Tasik Hejo Diperkuat, Pemkab Tasikmalaya Rangkul Institut Alam Rimba

56
×

Tasik Hejo Diperkuat, Pemkab Tasikmalaya Rangkul Institut Alam Rimba

Sebarkan artikel ini

KAB. TASIK (CM) – Pemerintah Kabupaten Tasikmalaya mulai memperluas kolaborasi untuk memperkuat program pelestarian lingkungan. Dinas Pekerjaan Umum, Tata Ruang, Perumahan Rakyat, Kawasan Permukiman, dan Lingkungan Hidup (DPUTRLH) menggandeng Institut Alam Rimba Puncak Suji sebagai mitra dalam pengembangan program konservasi, edukasi lingkungan, dan pengelolaan sampah berbasis masyarakat.

Kerja sama itu dibahas dalam audiensi di Kantor DPUTRLH Kabupaten Tasikmalaya, Rabu, 8 Juli 2026. Pertemuan tersebut merupakan tindak lanjut atas pengajuan kemitraan dari Institut Alam Rimba yang disampaikan dua hari sebelumnya.
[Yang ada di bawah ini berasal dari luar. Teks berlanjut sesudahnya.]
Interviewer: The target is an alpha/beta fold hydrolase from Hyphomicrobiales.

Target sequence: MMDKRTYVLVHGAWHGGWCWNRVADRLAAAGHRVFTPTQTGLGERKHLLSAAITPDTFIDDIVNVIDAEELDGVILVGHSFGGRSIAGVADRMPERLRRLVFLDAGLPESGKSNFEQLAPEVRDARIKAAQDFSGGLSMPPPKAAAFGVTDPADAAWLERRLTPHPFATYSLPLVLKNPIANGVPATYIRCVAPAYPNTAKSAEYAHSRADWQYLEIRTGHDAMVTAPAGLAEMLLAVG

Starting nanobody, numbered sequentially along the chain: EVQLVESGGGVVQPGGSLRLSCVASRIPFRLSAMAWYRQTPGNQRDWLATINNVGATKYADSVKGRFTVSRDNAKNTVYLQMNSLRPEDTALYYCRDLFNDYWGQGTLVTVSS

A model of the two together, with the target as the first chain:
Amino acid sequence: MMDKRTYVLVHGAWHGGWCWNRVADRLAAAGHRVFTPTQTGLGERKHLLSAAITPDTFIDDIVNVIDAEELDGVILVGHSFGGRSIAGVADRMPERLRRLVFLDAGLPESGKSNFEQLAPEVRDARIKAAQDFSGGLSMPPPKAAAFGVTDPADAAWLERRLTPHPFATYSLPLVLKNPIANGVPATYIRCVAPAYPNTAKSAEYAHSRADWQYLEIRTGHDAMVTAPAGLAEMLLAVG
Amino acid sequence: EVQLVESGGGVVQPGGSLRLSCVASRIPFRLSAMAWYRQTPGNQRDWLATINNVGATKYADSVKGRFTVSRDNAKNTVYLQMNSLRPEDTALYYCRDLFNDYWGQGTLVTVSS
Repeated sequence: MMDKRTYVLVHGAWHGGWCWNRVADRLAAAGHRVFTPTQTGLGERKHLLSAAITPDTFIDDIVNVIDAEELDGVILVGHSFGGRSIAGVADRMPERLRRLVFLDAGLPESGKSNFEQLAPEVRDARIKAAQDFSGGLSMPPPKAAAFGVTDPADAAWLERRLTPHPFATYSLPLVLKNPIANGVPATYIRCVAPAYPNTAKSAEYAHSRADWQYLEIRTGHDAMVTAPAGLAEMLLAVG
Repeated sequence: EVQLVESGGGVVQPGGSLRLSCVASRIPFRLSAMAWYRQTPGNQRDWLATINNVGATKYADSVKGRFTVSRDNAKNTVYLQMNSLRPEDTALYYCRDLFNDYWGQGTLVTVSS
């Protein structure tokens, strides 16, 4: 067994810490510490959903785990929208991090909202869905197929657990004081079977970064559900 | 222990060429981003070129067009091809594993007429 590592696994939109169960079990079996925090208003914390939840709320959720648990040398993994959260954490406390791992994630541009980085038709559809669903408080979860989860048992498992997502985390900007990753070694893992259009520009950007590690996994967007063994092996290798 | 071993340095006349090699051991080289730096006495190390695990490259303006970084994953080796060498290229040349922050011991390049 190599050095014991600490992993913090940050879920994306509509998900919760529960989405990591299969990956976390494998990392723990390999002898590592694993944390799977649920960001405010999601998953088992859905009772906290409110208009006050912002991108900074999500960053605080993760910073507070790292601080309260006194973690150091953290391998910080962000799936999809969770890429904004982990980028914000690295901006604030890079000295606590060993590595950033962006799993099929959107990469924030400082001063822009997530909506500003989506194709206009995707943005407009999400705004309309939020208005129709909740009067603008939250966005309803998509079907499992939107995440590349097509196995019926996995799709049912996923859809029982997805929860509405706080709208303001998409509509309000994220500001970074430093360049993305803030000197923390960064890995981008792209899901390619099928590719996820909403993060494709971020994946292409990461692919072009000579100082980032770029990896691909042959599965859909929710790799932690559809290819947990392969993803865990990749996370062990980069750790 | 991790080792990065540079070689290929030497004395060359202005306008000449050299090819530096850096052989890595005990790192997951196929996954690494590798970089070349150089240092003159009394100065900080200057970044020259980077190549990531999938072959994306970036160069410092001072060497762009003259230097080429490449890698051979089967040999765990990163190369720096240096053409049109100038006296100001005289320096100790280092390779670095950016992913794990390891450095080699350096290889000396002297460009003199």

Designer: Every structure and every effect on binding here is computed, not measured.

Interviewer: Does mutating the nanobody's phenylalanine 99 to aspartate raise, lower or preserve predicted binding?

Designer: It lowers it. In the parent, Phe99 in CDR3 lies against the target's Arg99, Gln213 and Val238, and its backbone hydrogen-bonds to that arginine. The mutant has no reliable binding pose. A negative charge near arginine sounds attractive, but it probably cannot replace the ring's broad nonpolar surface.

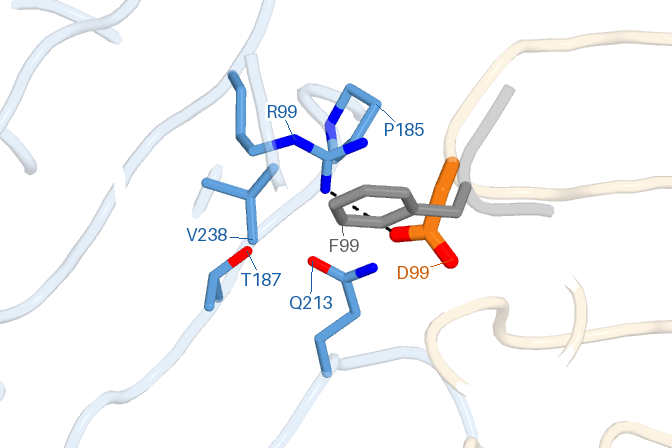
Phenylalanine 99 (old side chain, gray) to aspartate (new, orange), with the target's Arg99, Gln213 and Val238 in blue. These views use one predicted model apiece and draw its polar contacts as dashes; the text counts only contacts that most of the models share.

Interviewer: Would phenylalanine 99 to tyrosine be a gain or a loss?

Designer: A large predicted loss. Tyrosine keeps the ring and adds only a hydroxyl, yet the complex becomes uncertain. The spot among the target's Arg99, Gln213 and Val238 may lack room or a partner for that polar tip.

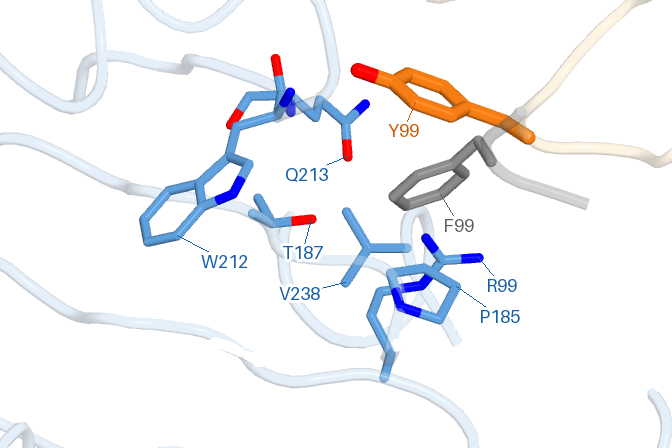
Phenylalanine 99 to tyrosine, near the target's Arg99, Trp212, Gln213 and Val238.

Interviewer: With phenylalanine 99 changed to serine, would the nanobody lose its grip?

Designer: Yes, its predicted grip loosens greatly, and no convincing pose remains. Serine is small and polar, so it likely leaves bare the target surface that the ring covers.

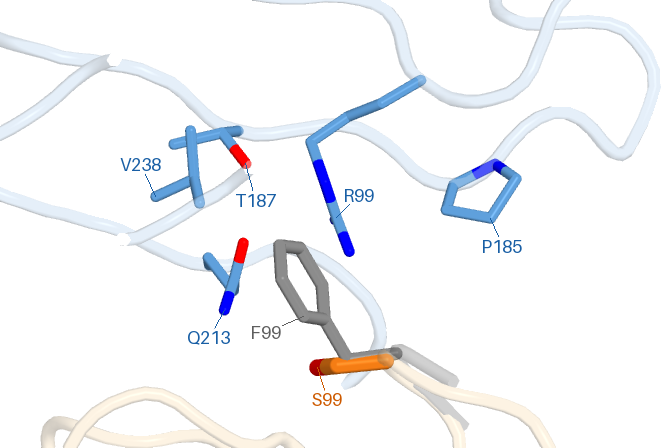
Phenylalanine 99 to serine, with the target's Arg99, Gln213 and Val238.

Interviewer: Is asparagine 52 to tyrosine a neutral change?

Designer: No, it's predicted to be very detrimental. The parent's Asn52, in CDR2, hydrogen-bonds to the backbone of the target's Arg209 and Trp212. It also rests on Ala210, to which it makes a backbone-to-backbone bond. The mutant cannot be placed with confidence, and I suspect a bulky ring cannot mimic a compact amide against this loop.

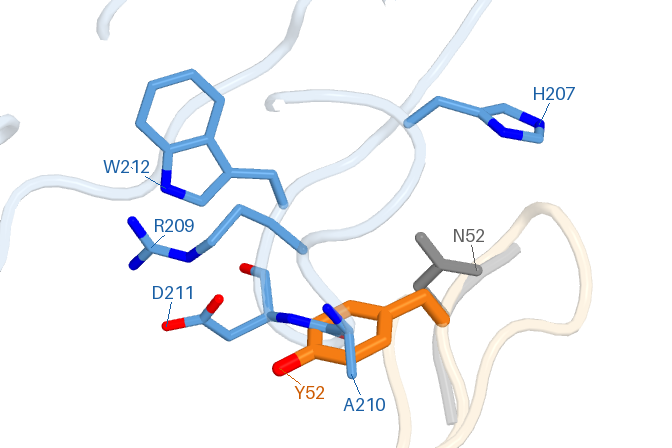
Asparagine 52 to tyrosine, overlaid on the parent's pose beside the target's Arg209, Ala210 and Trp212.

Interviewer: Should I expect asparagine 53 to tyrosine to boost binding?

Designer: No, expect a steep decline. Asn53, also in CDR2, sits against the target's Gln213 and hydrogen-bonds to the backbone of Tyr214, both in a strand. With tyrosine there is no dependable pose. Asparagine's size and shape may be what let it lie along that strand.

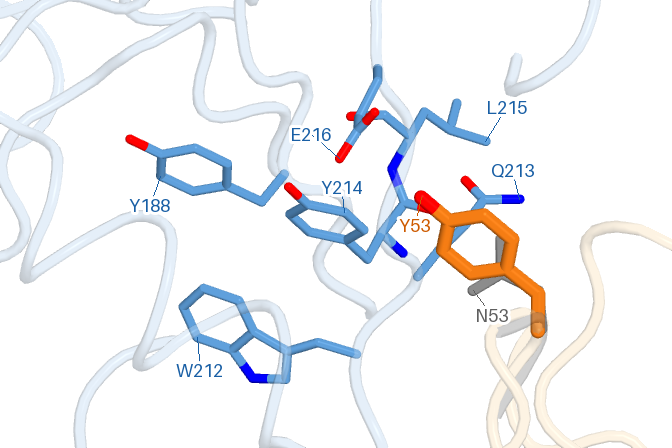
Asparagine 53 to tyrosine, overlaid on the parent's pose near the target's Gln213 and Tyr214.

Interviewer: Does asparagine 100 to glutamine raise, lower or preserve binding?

Kepala DPUTRLH Kabupaten Tasikmalaya, Deden Ramdhan Nugraha, mengatakan visi yang diusung Institut Alam Rimba sejalan dengan arah pembangunan berkelanjutan yang tengah dijalankan pemerintah daerah. Menurut dia, sejumlah program lembaga tersebut berpeluang disinergikan dengan agenda pemerintah, baik melalui dukungan program maupun mekanisme pendanaan sesuai perencanaan yang berlaku.
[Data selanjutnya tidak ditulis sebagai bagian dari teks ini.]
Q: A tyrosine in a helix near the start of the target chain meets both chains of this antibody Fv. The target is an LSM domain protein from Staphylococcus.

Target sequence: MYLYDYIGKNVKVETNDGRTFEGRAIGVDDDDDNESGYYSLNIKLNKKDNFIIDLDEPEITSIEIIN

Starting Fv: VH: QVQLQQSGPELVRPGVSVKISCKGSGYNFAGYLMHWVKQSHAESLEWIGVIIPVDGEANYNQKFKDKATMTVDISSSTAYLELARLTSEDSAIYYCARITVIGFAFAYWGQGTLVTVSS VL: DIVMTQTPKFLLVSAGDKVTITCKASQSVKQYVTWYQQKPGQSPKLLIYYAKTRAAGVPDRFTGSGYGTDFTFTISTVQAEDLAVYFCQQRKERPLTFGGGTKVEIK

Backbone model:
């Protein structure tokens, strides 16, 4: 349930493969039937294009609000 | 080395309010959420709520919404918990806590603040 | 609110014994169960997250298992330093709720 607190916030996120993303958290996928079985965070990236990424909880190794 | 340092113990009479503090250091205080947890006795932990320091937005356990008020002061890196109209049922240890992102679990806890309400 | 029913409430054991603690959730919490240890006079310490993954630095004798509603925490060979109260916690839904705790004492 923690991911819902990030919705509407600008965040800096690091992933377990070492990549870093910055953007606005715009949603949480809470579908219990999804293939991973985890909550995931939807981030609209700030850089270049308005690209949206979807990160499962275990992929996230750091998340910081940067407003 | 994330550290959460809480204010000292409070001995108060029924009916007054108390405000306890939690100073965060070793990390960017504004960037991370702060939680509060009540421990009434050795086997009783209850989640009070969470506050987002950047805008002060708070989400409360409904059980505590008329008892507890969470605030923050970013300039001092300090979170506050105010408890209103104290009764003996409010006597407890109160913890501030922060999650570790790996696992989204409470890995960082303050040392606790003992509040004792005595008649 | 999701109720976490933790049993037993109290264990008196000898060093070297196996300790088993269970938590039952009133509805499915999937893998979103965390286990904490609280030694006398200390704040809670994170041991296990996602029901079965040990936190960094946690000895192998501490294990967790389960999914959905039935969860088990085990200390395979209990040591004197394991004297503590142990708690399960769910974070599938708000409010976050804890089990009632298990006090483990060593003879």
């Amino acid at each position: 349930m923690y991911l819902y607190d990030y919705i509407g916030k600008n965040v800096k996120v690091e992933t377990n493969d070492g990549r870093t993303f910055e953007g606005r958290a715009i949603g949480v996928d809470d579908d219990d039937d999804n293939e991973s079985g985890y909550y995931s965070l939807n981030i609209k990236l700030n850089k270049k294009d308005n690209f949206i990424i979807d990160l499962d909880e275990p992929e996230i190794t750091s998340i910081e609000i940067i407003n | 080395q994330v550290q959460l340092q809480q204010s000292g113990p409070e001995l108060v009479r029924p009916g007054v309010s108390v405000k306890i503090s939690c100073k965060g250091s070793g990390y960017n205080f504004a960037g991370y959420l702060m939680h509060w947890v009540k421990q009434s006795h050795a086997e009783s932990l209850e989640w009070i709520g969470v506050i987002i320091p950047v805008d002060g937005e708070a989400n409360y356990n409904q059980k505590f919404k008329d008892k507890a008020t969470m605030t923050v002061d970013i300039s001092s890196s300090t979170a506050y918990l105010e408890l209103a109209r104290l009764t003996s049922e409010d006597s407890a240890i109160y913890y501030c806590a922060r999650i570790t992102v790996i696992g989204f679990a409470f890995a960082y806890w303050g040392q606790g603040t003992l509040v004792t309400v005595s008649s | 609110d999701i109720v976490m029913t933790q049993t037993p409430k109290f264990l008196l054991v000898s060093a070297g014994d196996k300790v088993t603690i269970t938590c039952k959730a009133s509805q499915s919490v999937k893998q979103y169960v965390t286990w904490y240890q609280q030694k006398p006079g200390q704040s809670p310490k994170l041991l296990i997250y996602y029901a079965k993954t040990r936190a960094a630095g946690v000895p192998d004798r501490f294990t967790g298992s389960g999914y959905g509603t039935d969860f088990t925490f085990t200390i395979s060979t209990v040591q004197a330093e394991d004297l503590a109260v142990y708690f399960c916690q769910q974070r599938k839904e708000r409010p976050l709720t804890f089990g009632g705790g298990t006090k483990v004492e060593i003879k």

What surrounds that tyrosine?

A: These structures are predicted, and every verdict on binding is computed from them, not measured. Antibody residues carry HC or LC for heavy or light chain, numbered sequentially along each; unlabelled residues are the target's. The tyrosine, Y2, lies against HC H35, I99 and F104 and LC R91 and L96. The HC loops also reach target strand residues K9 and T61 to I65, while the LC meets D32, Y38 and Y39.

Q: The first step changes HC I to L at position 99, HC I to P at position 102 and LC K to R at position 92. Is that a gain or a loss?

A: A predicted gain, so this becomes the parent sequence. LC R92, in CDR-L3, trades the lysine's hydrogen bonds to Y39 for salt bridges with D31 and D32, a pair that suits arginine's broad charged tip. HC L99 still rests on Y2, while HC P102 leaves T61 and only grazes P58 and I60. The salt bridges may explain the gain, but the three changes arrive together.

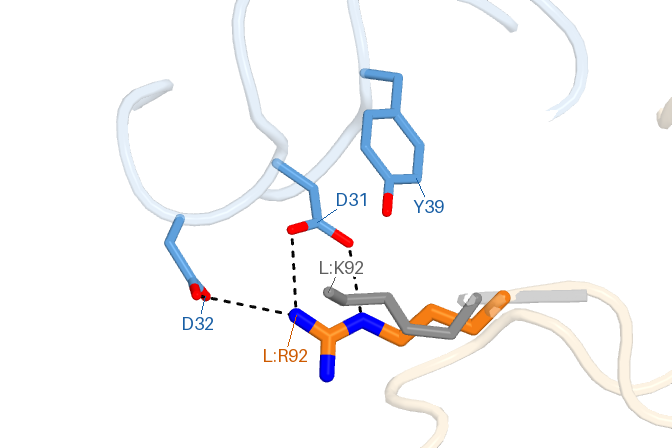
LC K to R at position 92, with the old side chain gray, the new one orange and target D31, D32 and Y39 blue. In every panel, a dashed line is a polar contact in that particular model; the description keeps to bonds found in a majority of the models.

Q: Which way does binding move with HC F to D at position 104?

“Dukungan itu jelas. Dukungan moral, arahan, hingga ke depan dukungan program dan pendanaan pada prinsipnya memungkinkan. Banyak program Institut Alam Rimba yang bisa disinkronkan dengan program pemerintah,” kata Deden.
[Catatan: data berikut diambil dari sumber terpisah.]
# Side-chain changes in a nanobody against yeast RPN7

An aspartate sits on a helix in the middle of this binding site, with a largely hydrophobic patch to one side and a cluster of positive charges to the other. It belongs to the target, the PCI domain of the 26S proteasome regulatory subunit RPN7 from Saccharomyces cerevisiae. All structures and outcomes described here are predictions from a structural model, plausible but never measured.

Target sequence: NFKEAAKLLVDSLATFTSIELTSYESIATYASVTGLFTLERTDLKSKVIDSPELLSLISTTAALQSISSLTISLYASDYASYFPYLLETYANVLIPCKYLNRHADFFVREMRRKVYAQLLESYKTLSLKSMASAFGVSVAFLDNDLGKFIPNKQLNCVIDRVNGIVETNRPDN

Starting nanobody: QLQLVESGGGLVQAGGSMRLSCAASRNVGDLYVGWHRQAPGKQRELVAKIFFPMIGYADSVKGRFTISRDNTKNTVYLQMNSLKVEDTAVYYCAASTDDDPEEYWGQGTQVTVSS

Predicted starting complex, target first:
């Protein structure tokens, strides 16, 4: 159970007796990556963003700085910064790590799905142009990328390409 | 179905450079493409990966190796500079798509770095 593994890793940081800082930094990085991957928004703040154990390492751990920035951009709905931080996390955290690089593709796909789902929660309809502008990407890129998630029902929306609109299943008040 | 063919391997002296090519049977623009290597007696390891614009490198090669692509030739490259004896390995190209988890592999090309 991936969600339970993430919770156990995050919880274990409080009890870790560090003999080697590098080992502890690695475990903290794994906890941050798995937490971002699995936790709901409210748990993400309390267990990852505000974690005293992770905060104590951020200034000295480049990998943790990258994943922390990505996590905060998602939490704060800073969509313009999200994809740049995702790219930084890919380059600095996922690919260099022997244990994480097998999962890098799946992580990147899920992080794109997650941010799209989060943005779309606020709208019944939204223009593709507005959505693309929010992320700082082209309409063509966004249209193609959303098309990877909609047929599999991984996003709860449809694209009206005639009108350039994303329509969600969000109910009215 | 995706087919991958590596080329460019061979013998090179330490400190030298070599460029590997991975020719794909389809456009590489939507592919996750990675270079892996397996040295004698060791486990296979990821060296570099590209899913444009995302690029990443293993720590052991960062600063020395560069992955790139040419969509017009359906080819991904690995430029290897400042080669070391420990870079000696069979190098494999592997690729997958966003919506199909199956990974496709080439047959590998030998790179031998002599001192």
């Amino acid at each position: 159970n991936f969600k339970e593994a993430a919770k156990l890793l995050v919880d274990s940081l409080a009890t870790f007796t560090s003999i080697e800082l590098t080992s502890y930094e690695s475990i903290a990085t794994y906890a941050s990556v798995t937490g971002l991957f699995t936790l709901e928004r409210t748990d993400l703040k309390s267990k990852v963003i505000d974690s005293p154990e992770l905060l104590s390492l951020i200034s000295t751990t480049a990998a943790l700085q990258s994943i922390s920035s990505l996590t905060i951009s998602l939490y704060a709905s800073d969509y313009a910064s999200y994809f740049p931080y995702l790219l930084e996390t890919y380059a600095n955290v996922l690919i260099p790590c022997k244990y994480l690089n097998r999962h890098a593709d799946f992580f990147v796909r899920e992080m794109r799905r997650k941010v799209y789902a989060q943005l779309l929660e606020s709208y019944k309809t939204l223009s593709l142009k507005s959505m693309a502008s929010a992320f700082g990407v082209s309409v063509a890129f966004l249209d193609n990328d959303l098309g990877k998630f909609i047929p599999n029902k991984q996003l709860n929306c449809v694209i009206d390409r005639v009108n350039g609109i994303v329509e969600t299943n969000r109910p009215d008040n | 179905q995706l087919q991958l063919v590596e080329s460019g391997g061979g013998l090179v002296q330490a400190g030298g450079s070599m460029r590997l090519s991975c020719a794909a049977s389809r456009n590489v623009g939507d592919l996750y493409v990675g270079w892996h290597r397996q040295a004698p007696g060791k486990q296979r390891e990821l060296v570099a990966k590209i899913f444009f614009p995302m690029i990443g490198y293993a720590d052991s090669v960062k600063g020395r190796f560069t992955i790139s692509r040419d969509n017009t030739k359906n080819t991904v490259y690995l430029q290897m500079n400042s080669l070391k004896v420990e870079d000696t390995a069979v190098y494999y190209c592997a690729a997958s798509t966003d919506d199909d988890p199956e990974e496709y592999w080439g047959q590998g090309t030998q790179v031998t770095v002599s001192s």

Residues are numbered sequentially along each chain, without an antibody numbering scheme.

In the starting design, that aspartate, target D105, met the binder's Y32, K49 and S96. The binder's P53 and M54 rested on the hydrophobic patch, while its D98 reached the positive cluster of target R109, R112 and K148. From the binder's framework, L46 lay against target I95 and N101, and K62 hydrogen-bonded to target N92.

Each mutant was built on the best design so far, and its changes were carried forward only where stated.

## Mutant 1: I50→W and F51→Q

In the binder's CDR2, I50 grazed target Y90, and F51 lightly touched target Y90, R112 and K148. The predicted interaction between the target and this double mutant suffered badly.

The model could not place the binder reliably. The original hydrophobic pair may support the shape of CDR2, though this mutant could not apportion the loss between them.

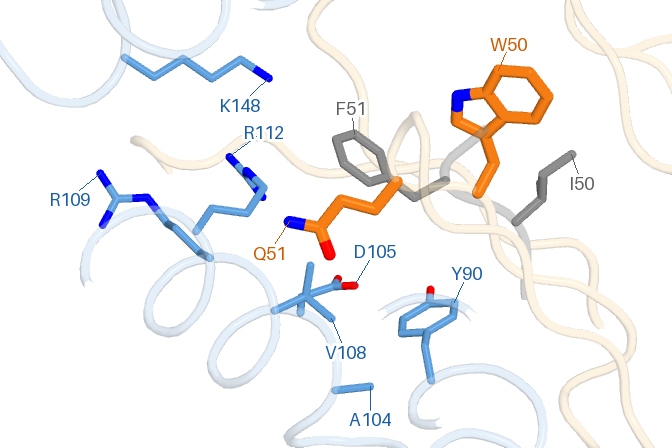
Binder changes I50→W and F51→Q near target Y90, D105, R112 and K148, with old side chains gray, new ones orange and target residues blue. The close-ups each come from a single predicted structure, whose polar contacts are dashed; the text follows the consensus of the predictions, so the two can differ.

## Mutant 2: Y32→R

Ia meminta komunikasi antara Institut Alam Rimba dan Bidang Lingkungan Hidup terus diperkuat agar rencana kolaborasi dapat segera diwujudkan dalam program yang terukur.

Dalam pertemuan itu, Deden juga memaparkan dua program prioritas Pemerintah Kabupaten Tasikmalaya, yakni Jalan Kasep dan Tasik Hejo. Program Jalan Kasep difokuskan pada peningkatan kualitas infrastruktur jalan, sedangkan Tasik Hejo diarahkan untuk memperkuat pelestarian lingkungan melalui penghijauan, rehabilitasi daerah tangkapan air, penguatan Agen Hijau di desa, serta pengelolaan sampah dari hulu hingga hilir.

Menurut Deden, keberadaan mitra seperti Institut Alam Rimba dibutuhkan untuk mempercepat pelaksanaan Program Tasik Hejo, terutama dalam menghadapi dampak perubahan iklim dan ancaman musim kemarau.

Salah satu fokus yang akan dikembangkan bersama adalah pengelolaan sampah berbasis masyarakat. DPUTRLH tengah menyiapkan kawasan percontohan pengelolaan sampah terpadu yang berfungsi sebagai pusat edukasi sekaligus contoh praktik pengelolaan sampah yang baik.

“Kami ingin masyarakat belajar dari contoh nyata. Edukasi tidak cukup hanya disampaikan, tetapi harus dipraktikkan. Karena itu kami membutuhkan mitra yang memiliki kepedulian dan kapasitas di bidang pendidikan lingkungan,” ujar Deden.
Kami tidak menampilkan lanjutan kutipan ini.